-- To do --
Copy out each line of the data that includes the string "pairing".
== Segment start ==
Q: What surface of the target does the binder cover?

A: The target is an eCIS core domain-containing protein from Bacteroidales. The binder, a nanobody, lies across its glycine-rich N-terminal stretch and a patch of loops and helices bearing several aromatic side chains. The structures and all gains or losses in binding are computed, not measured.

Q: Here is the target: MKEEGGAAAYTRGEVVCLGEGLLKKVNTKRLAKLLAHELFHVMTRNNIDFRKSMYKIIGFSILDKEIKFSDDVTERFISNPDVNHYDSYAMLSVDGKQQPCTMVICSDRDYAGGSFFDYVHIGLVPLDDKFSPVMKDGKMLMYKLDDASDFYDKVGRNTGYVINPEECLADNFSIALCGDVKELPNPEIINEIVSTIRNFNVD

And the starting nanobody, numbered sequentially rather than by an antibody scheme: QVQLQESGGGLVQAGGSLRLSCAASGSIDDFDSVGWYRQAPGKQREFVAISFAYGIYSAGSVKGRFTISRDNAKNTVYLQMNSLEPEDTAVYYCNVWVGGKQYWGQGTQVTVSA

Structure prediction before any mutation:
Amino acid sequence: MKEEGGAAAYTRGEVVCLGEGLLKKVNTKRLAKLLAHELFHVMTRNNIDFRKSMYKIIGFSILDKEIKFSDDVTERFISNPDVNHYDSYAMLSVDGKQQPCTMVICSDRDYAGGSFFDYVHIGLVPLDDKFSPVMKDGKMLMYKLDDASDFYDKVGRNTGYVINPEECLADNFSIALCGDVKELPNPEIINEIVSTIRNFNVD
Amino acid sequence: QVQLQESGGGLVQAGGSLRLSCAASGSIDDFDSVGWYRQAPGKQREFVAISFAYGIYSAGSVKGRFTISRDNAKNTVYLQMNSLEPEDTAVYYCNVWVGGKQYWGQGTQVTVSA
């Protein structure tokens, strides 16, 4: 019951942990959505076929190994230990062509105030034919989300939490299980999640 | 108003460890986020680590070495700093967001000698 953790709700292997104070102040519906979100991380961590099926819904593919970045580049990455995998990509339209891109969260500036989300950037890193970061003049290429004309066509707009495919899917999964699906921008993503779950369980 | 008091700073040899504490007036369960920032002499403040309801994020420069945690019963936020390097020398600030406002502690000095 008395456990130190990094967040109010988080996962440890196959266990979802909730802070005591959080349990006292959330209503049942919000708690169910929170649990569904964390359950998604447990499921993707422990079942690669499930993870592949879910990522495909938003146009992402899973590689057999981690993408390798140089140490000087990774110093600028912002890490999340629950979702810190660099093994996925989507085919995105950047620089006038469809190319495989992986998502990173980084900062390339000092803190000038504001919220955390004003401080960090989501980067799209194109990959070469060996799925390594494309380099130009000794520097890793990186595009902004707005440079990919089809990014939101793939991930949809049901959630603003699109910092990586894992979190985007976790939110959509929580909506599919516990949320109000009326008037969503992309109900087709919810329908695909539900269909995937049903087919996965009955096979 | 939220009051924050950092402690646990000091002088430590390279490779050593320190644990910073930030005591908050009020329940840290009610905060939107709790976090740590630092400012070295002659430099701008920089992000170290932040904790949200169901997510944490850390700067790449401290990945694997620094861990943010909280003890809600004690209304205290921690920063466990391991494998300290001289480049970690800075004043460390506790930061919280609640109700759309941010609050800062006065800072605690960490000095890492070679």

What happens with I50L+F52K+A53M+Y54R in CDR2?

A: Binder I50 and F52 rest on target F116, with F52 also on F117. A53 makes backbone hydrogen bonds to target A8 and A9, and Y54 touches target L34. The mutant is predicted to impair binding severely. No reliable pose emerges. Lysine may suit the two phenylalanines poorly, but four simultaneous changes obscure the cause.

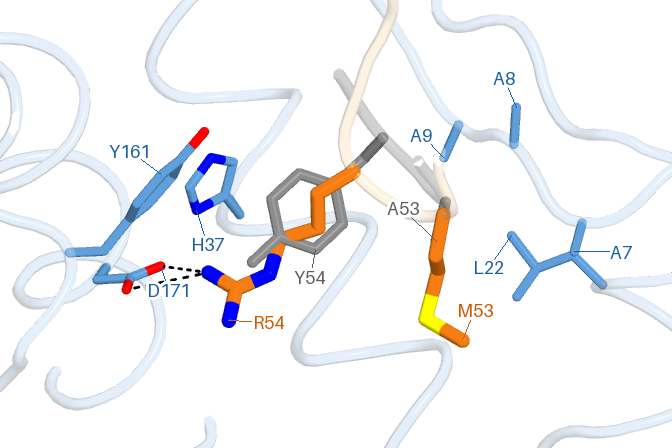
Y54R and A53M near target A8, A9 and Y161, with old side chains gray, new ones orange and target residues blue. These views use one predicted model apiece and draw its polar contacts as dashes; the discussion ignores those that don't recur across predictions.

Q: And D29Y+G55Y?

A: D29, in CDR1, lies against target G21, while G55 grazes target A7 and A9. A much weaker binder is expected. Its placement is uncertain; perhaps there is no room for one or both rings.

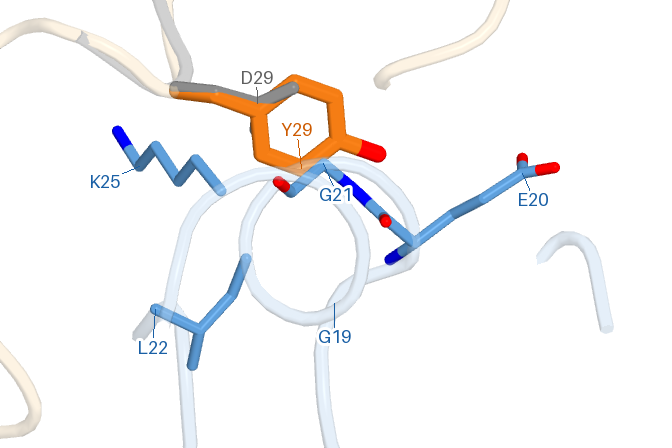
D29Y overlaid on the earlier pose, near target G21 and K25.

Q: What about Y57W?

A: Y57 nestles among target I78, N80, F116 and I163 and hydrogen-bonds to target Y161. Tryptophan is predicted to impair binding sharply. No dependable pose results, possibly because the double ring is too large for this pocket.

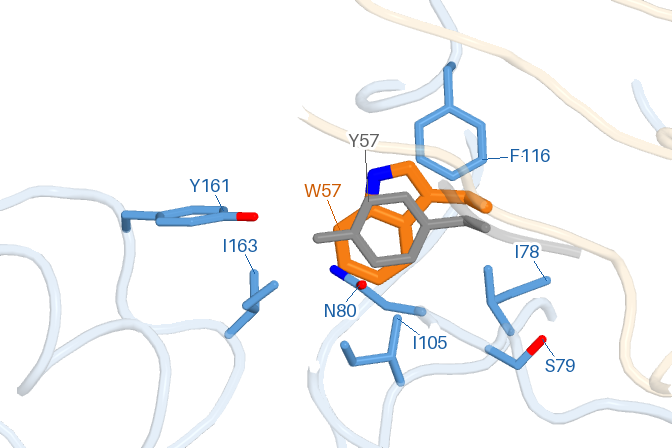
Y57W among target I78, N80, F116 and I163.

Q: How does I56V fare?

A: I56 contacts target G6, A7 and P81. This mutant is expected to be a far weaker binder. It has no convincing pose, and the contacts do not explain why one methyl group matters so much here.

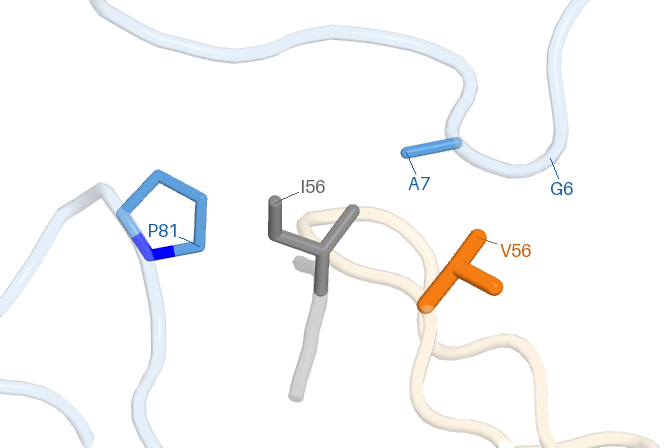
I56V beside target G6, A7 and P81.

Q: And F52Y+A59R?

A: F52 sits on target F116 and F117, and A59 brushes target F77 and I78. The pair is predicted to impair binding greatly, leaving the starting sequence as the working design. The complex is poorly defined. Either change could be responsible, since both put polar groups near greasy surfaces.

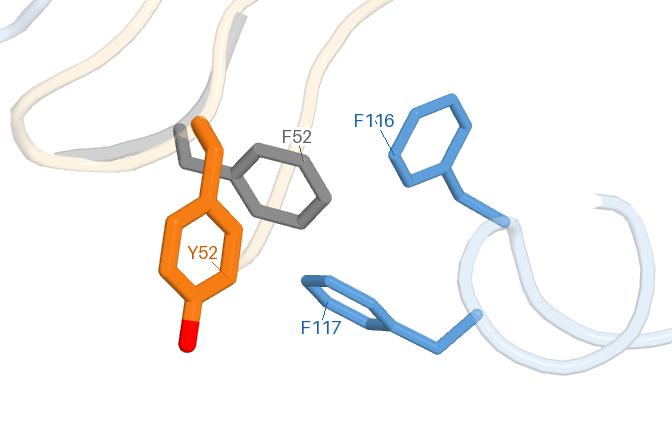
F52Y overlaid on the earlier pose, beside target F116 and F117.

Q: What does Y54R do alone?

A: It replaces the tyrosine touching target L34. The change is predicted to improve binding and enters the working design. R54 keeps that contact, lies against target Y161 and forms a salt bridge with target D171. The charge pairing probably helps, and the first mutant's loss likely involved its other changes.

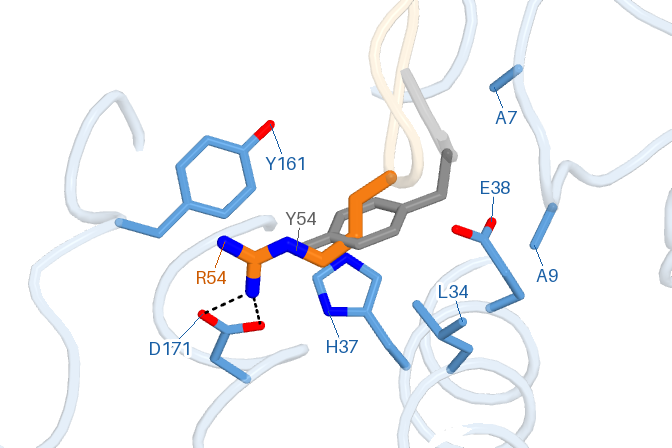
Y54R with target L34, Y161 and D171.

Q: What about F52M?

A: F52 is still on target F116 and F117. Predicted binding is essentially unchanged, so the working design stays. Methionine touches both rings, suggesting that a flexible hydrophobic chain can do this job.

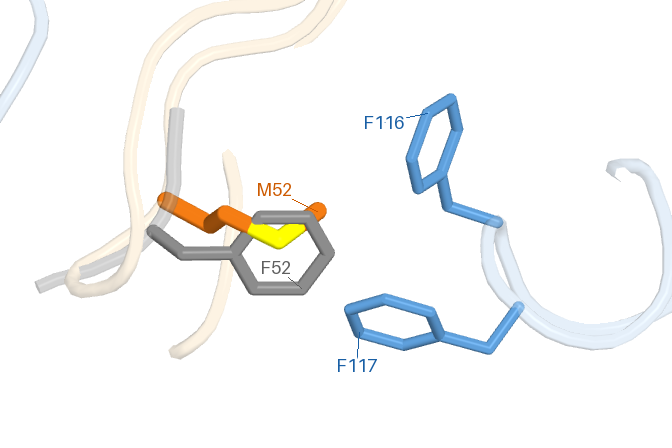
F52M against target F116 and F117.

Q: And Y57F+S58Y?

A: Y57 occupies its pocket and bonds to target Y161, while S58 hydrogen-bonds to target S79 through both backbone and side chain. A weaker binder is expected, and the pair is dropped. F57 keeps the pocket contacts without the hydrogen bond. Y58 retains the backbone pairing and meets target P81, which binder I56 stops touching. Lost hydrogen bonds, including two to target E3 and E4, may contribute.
== Segment end ==
-- Result of the task --
A: It replaces the tyrosine touching target L34. The change is predicted to improve binding and enters the working design. R54 keeps that contact, lies against target Y161 and forms a salt bridge with target D171. The charge pairing probably helps, and the first mutant's loss likely involved its other changes.
A: Y57 occupies its pocket and bonds to target Y161, while S58 hydrogen-bonds to target S79 through both backbone and side chain. A weaker binder is expected, and the pair is dropped. F57 keeps the pocket contacts without the hydrogen bond. Y58 retains the backbone pairing and meets target P81, which binder I56 stops touching. Lost hydrogen bonds, including two to target E3 and E4, may contribute.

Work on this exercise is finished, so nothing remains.